-- Problem details --
Below are the records; locate each line with the word "mutant" and copy it.
=== Exercise data ===
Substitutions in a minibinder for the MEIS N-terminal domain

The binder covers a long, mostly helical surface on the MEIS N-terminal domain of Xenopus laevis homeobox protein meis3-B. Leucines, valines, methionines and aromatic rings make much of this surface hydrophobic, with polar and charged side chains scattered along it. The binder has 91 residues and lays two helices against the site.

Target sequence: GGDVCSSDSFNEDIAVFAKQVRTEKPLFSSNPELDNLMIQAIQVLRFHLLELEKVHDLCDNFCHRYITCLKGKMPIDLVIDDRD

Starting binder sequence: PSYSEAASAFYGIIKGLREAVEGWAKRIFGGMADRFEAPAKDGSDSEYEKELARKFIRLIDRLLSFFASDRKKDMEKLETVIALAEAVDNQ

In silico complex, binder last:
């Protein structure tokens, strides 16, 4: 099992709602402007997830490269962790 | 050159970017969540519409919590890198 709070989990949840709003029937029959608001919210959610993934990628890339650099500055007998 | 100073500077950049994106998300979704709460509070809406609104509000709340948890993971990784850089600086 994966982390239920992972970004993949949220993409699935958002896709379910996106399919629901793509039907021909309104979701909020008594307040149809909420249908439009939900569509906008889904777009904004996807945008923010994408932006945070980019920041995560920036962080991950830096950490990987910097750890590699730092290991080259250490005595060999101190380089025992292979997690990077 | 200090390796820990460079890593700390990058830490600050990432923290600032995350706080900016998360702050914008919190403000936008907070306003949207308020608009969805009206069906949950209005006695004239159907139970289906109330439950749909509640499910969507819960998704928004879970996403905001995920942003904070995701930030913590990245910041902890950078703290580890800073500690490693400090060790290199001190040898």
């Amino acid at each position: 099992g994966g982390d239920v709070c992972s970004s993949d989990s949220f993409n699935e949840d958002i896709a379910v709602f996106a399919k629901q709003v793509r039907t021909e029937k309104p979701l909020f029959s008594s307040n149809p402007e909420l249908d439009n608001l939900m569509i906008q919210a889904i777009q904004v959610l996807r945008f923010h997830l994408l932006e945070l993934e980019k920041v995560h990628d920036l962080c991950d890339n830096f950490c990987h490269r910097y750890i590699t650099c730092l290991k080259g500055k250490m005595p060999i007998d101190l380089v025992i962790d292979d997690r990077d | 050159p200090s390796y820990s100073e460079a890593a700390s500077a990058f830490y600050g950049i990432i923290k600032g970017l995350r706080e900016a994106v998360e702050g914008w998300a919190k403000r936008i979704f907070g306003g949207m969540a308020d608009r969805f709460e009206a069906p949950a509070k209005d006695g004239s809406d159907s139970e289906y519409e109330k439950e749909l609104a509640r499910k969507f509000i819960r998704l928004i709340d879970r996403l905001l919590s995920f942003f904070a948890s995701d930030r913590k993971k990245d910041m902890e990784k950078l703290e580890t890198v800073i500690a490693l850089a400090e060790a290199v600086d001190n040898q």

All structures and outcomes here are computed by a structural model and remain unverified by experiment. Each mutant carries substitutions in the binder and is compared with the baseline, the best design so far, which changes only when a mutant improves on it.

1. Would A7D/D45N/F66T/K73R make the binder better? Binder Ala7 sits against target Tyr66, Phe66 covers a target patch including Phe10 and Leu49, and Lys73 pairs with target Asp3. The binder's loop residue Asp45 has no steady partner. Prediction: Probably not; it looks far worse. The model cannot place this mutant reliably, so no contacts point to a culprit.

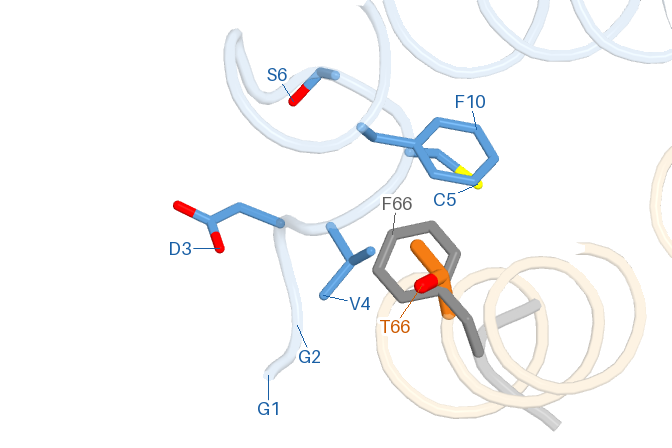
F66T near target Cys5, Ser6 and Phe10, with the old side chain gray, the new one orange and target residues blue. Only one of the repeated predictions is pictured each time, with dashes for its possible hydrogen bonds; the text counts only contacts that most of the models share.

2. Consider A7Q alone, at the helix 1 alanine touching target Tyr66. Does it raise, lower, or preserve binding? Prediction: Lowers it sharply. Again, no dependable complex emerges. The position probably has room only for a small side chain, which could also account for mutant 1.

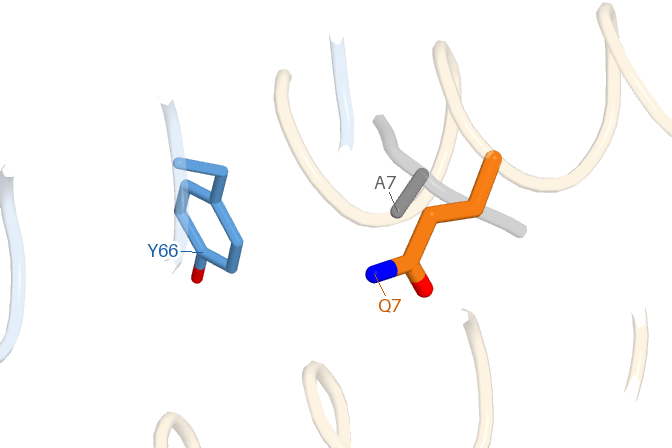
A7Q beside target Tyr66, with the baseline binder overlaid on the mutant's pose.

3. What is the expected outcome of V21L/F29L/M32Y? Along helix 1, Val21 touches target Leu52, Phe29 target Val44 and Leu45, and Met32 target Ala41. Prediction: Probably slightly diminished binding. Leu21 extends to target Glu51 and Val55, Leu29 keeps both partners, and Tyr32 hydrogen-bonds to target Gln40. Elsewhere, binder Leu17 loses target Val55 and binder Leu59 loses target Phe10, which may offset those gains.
===
-- Task answer --
All structures and outcomes here are computed by a structural model and remain unverified by experiment. Each mutant carries substitutions in the binder and is compared with the baseline, the best design so far, which changes only when a mutant improves on it.
1. Would A7D/D45N/F66T/K73R make the binder better? Binder Ala7 sits against target Tyr66, Phe66 covers a target patch including Phe10 and Leu49, and Lys73 pairs with target Asp3. The binder's loop residue Asp45 has no steady partner. Prediction: Probably not; it looks far worse. The model cannot place this mutant reliably, so no contacts point to a culprit.
2. Consider A7Q alone, at the helix 1 alanine touching target Tyr66. Does it raise, lower, or preserve binding? Prediction: Lowers it sharply. Again, no dependable complex emerges. The position probably has room only for a small side chain, which could also account for mutant 1.
A7Q beside target Tyr66, with the baseline binder overlaid on the mutant's pose.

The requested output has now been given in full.